CEOs See Sluggish Pay Growth Even as Profits Rise

USA-MARKETS

Corporate profits continued to expand at a healthy pace last year, but CEO pay lagged behind amid missed financial targets and rising criticism of lavish pay packages, according to a new report.

Total direct compensation for 65 CEOs in place for at least two years inched up just 1.4% in 2011, compared with an 11% leap the year before, a survey by The Wall Street Journal and Hay Group reveals.

The study compiled the direct compensation figures by including salary, all bonuses and the value of stock and stock-option grants.

While pay increased slightly, the 75 companies in the study enjoyed a median 17% increase in net income on a median 9% jump in revenue last year, the Journal said. The median return for shareholders of these companies last year was 9.4%.

The study blamed the sluggish pay on increased shareholder pressure on directors to tie CEO compensation more directly to specific financial targets.
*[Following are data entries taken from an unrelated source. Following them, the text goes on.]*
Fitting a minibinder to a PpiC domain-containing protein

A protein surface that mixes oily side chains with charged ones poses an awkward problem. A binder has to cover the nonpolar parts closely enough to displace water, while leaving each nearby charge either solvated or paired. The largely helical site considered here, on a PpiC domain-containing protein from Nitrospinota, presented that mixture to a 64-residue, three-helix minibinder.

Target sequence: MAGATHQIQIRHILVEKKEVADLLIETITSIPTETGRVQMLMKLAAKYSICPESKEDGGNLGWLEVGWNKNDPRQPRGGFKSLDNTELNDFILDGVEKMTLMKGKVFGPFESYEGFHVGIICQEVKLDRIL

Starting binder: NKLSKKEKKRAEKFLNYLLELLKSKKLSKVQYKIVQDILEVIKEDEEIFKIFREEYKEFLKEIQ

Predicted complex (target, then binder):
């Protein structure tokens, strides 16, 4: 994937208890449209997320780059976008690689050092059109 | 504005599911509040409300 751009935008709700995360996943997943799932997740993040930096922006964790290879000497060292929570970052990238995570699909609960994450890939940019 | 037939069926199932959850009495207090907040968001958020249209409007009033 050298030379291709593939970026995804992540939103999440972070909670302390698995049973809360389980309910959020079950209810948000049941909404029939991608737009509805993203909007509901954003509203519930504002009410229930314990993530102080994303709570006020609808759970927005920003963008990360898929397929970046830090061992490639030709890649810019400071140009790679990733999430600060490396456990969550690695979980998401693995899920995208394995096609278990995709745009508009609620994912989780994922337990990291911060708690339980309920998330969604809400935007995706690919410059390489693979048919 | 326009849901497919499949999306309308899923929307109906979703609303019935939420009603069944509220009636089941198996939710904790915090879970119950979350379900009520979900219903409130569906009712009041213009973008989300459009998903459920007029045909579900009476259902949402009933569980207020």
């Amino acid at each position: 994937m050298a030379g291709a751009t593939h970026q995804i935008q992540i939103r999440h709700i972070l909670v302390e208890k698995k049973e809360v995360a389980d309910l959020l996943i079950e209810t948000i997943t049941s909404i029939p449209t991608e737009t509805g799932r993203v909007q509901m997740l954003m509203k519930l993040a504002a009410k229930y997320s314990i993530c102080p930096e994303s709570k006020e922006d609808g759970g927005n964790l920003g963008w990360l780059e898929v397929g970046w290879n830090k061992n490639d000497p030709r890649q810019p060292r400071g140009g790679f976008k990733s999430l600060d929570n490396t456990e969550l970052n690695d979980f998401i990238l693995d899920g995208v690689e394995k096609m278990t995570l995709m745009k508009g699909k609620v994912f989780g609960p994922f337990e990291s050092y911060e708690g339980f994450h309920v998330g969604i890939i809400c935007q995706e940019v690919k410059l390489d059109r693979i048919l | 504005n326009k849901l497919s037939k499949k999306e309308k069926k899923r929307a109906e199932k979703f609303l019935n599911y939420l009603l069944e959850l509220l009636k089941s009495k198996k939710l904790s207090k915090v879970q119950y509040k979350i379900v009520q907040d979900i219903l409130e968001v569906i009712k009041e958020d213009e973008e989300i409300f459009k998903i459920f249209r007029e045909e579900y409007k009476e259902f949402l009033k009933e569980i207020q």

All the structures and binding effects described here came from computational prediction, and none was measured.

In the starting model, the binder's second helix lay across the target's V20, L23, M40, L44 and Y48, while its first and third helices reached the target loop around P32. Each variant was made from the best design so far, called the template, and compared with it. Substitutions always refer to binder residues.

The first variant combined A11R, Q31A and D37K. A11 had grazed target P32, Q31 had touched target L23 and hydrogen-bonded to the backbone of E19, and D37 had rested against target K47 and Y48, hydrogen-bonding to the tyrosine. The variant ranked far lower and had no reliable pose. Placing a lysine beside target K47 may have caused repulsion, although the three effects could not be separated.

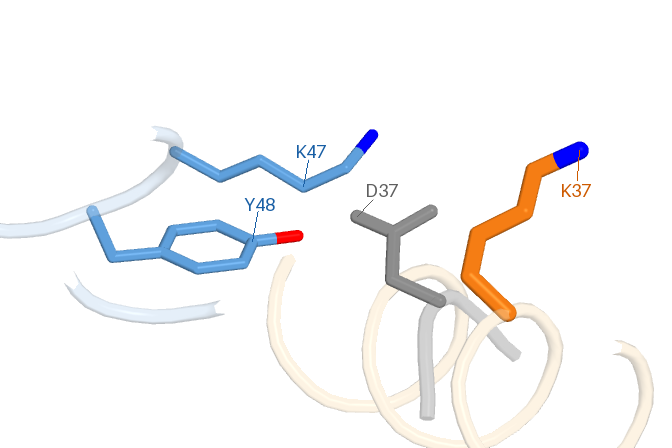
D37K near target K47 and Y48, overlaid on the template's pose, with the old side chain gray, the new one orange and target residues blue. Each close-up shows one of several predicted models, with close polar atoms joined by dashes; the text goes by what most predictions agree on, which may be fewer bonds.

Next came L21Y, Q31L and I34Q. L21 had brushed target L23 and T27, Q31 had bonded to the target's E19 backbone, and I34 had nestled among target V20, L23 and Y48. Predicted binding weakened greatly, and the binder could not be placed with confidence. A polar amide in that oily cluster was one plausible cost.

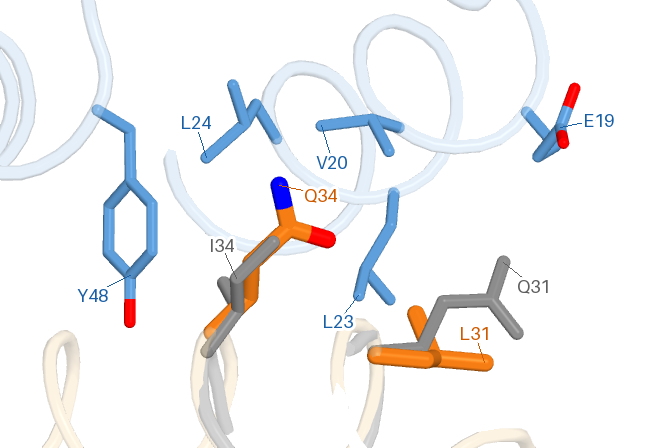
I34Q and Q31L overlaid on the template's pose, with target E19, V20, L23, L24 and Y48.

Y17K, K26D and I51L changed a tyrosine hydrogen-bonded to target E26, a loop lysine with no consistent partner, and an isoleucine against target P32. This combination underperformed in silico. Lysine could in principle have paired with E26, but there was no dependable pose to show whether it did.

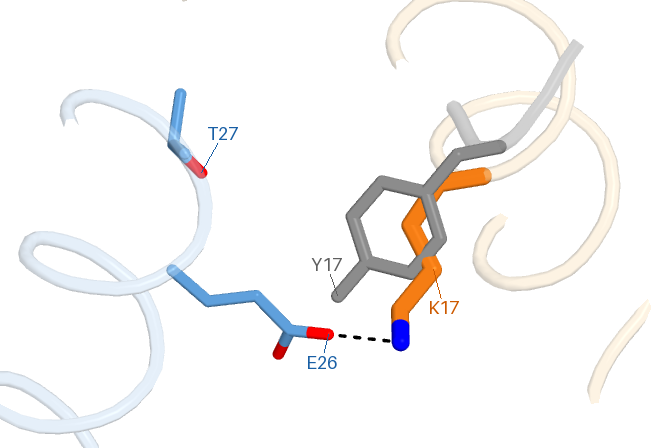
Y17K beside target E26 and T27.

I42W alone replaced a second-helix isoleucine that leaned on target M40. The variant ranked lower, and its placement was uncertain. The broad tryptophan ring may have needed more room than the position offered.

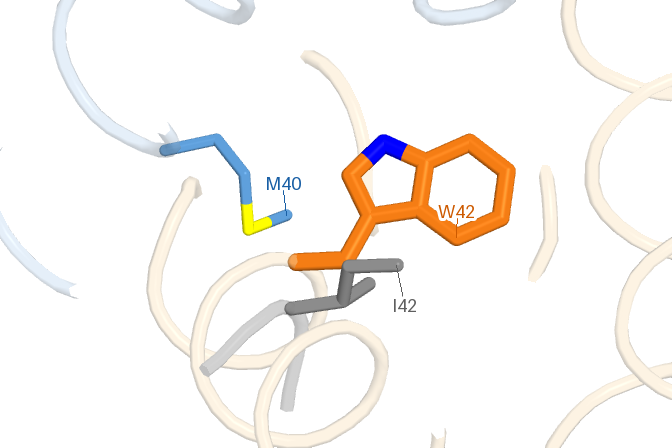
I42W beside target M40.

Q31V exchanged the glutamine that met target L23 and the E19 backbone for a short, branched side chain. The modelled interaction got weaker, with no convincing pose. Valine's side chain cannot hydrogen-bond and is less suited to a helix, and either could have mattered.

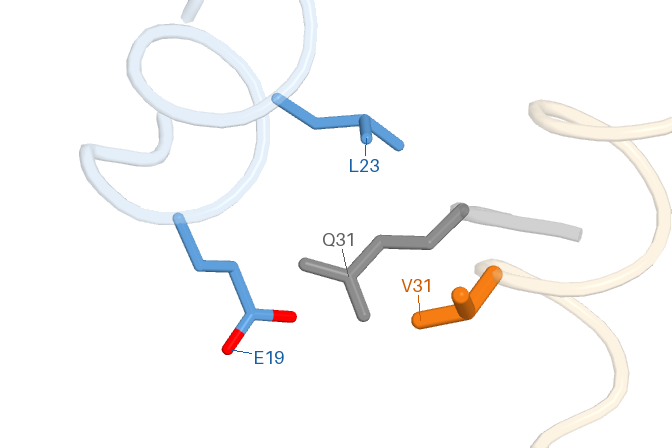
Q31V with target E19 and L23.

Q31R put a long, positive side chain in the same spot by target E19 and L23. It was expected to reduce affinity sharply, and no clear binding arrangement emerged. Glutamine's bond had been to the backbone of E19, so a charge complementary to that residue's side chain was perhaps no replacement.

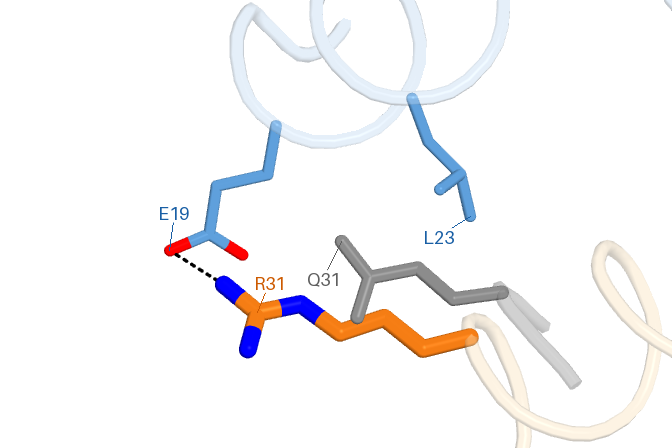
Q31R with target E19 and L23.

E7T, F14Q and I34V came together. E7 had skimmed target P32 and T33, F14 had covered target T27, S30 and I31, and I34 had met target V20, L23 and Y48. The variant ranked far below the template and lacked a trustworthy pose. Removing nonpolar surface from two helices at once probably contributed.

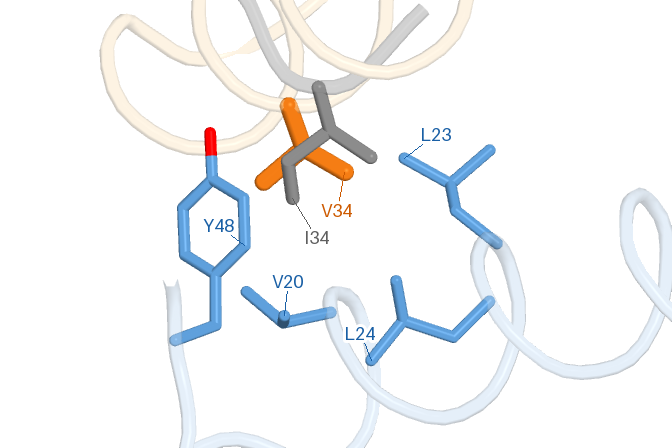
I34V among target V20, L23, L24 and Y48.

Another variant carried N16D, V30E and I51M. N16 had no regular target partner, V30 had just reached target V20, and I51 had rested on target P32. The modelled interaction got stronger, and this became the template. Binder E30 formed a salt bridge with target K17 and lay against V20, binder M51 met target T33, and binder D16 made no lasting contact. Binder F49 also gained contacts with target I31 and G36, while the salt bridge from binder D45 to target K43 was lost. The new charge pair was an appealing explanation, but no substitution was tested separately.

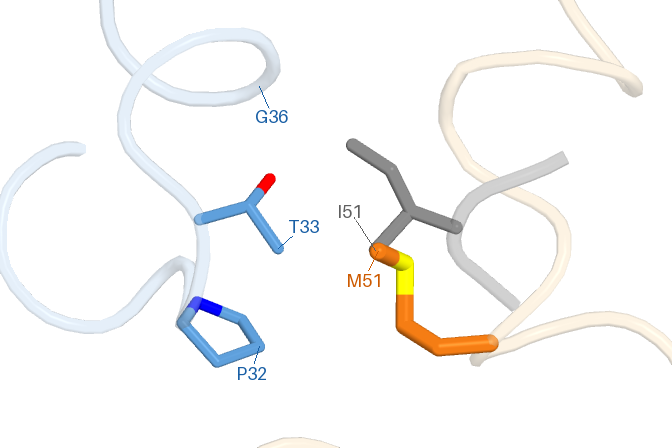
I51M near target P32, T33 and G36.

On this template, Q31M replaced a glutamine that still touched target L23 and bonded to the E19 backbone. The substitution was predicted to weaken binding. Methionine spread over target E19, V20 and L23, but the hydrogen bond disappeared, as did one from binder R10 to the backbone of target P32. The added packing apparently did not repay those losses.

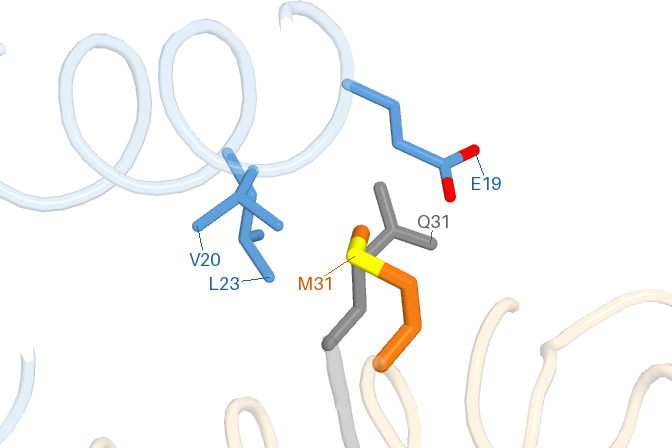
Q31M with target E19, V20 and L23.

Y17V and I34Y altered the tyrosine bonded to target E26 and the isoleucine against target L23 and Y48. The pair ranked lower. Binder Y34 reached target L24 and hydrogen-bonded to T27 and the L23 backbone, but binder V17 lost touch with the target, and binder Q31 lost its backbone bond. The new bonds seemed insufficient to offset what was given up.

For example, Nike (NYSE:NKE) CEO Mark Parker  saw his total compensation fall 5.8% to $12.7 million last year as his company’s 12% jump in profits last fiscal year wasn’t enough to meet three-year revenue and EPS targets, the paper said.

Of course, CEOs aren’t exactly hurting for cash. The median compensation for CEOs in the preliminary survey was $9.4 million, the Journal said.

And some corporate leaders took home enormous pay packages, including Apple (NASDAQ:AAPL) CEO Tim Cook who reported compensation of $378 million. Cook’s pay included $376.2 million in one million shares of restricted stock that he was granted when he became CEO in August.